New York City: Day 355
I came here on August 22nd, 2009. It is absolutely mind-blowing that a year is close to passing. It doesn’t seem right. It happened so quickly. It also doesn’t seem right in that I feel like I’ve been here for lifetimes. I remember having that sense that during my first weeks exploring the city. It’s still there.
The start to my second year as an MFA Acting Candidate is nearing. I remember how panicked, how excited I was last summer. Now, I’m anxious. I’ve given myself plenty of work, but it’s time to be back in the theatre with the playwrights, with the directors, with the rest of the actors in my cohort. In two short weeks, I’ll enter my second full year of Alexander Technique, Vocal Production, and Co-Lab but will also face entirely new beasts in Classical Technique, Theatrical Clown, Stage Combat, Dialects, Scene Study, Auditioning for the Stage, and British Theatre of Anger. And that’s only first semester. Layer on evening rehearsals for our two big Second Year productions (in the fall, The Adding Machine by Elmer Rice, directed by Lou Jacob and in the spring, The Chekhov Project adapted by Casey Biggs and Robert Hoyt, directed by Casey Biggs– both of which I’m extremely excited about…) and hopefully I’ll emerge from it all in May to tell you how it went.
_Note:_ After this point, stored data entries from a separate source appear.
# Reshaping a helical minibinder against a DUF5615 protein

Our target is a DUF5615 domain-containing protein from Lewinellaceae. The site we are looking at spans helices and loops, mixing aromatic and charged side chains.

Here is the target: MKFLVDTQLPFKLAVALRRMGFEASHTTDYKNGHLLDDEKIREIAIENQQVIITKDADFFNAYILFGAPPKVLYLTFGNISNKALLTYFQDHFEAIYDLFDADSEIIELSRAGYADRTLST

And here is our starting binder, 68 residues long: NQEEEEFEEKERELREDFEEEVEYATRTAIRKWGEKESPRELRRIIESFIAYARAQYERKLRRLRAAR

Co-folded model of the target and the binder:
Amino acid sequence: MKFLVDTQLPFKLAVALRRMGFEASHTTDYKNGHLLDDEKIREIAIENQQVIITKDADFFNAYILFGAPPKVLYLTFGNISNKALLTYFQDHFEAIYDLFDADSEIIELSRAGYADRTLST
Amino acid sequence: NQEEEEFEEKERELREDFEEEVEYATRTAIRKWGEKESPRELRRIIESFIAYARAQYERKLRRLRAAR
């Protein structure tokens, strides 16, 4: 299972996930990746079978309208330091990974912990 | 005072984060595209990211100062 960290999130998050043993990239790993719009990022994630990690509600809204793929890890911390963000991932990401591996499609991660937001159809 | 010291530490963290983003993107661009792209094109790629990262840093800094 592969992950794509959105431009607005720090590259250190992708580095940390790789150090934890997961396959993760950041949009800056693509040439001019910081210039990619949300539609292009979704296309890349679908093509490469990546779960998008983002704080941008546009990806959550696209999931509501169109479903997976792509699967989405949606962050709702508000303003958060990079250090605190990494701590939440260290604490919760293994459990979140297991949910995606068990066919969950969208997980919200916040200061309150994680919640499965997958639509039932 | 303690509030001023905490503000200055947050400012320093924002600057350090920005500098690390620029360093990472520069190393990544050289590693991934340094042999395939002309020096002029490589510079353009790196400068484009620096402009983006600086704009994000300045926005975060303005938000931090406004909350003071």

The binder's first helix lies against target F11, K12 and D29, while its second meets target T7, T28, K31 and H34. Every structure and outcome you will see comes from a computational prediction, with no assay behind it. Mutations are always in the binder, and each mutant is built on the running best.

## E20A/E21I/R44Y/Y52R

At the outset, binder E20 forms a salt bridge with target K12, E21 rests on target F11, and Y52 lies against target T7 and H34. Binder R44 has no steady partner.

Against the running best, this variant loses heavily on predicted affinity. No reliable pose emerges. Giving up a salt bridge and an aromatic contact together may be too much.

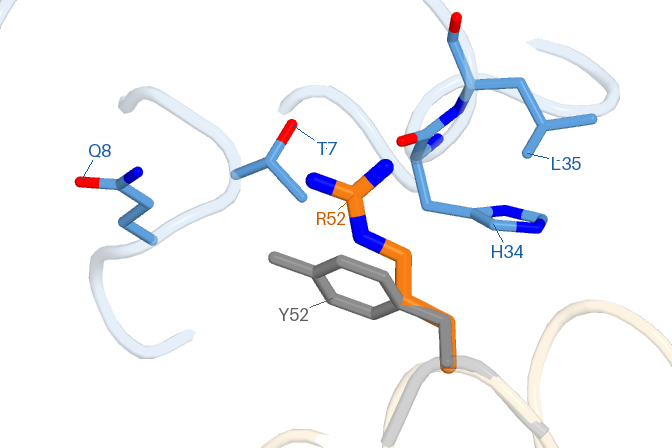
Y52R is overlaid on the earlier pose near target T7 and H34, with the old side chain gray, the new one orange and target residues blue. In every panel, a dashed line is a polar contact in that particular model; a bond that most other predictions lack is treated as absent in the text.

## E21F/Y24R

I hope I’m kidding. I like to think that I’ll be careful enough with my time that posts will be frequent, but the fatigue and constant state of motion I watched the Second Years walk around with last year make me wonder if I’m completely delusional.
I need school to start. Lately, working on my book (which is the largest reason for my ten-day absence) I’ve been letting my head go wherever it wishes to go. After five trips to the Haunted exhibit, consuming multiple essays on memory in art and Derrida’s idea of hauntology, devouring a beautiful book on the idea of the listener as a medium (chapter titles include “Chair creaks, but no one sits there” and “Snow falling on snow”), and a resent trip to the town in which I spent my childhood, my mind has taken itself to strange places. Places I’m fascinated by, but places I might be ready to come back from.
My weekend, for example, consisted largely of sitting at my desk (which is covered with Poe, Joyce, Chekhov, Dostoevsky, Shakespeare, and Proust at the moment… aaaand I’m suddenly sickened by how pretentious I sound…), picking up whatever was closest, reading it for a few hours, listening to David Byrne and Brian Eno, writing for a few hours, then smoking cigars, drinking wine, and talking to The Poet all night. Sneak in a few hours of sleep, hit repeat. They’re nights I’m happy to have. Empty wine bottles and ashes in the morning are usually signs of an evening well-spent. But get too much further into my odd little brain and I’ll have trouble not staying there. And I certainly can’t stay there if I want to do the kind of acting work I know that I’m capable of in the coming months. Nobody likes an actors who’s too much in her head.
In many ways, I’m glad graduate school is swooping in to hand me texts I’ll need to read by Day X or Day Y. Left to my own devices, I’d continue to hunt down essays by Guggenheim curators and read them into oblivion.
Though, I recognize that the mind is going to focus on what it wants to and that school might not even be able to save me from that. I prepare for my coming auditions, for the work I’m to do this year, and I can’t stop re-reading The Cherry Orchard. (“Look! There… in the orchard… it’s Mother! In her white dress! …it’s alright. I was just imagining things.”) Over and over, Chekhov in my brain. And I still want more of these people haunted by ghosts they’ve created for themselves. Allowed to choose a monologue from any play I wish to present on the first day of Co-Lab, I’ve been pouring over plays and I keep coming back to a piece I had the privilege of doing in undergrad— Language of Angels by Naomi Izuka, directed by Tom Martin; it remains one of my most-cherished stage memories, partly because it terrified me. Am I surprised that I’ve essentially chosen a piece of a ghost story to share? Not at all.
Yes. I’m delusional if I think school is going to keep my mind from exploring the things it wants to explore. This happened last year, too. Everything I worked on, everything I wrote, all of the ideas I explored all circled around and fell back in the nature of dreams. That’s certainly still there, but something bigger is also at work now and I’m excited to find out what these explorations will produce.
You know– there’s something funny about The Cherry Orchard, about my recent obsession with the past, with memory and its place in art, with the ability of things in my life to circle back on themselves. In ten days, I’ll have completed my first year in New York City. In Chekhov’s play, the orchard is to be put up for auction on August 22nd. And because of inaction on the part of the family, on August 22nd, the cherry orchard is sold. On August 22nd, I made the move here. There’s something in that, I think.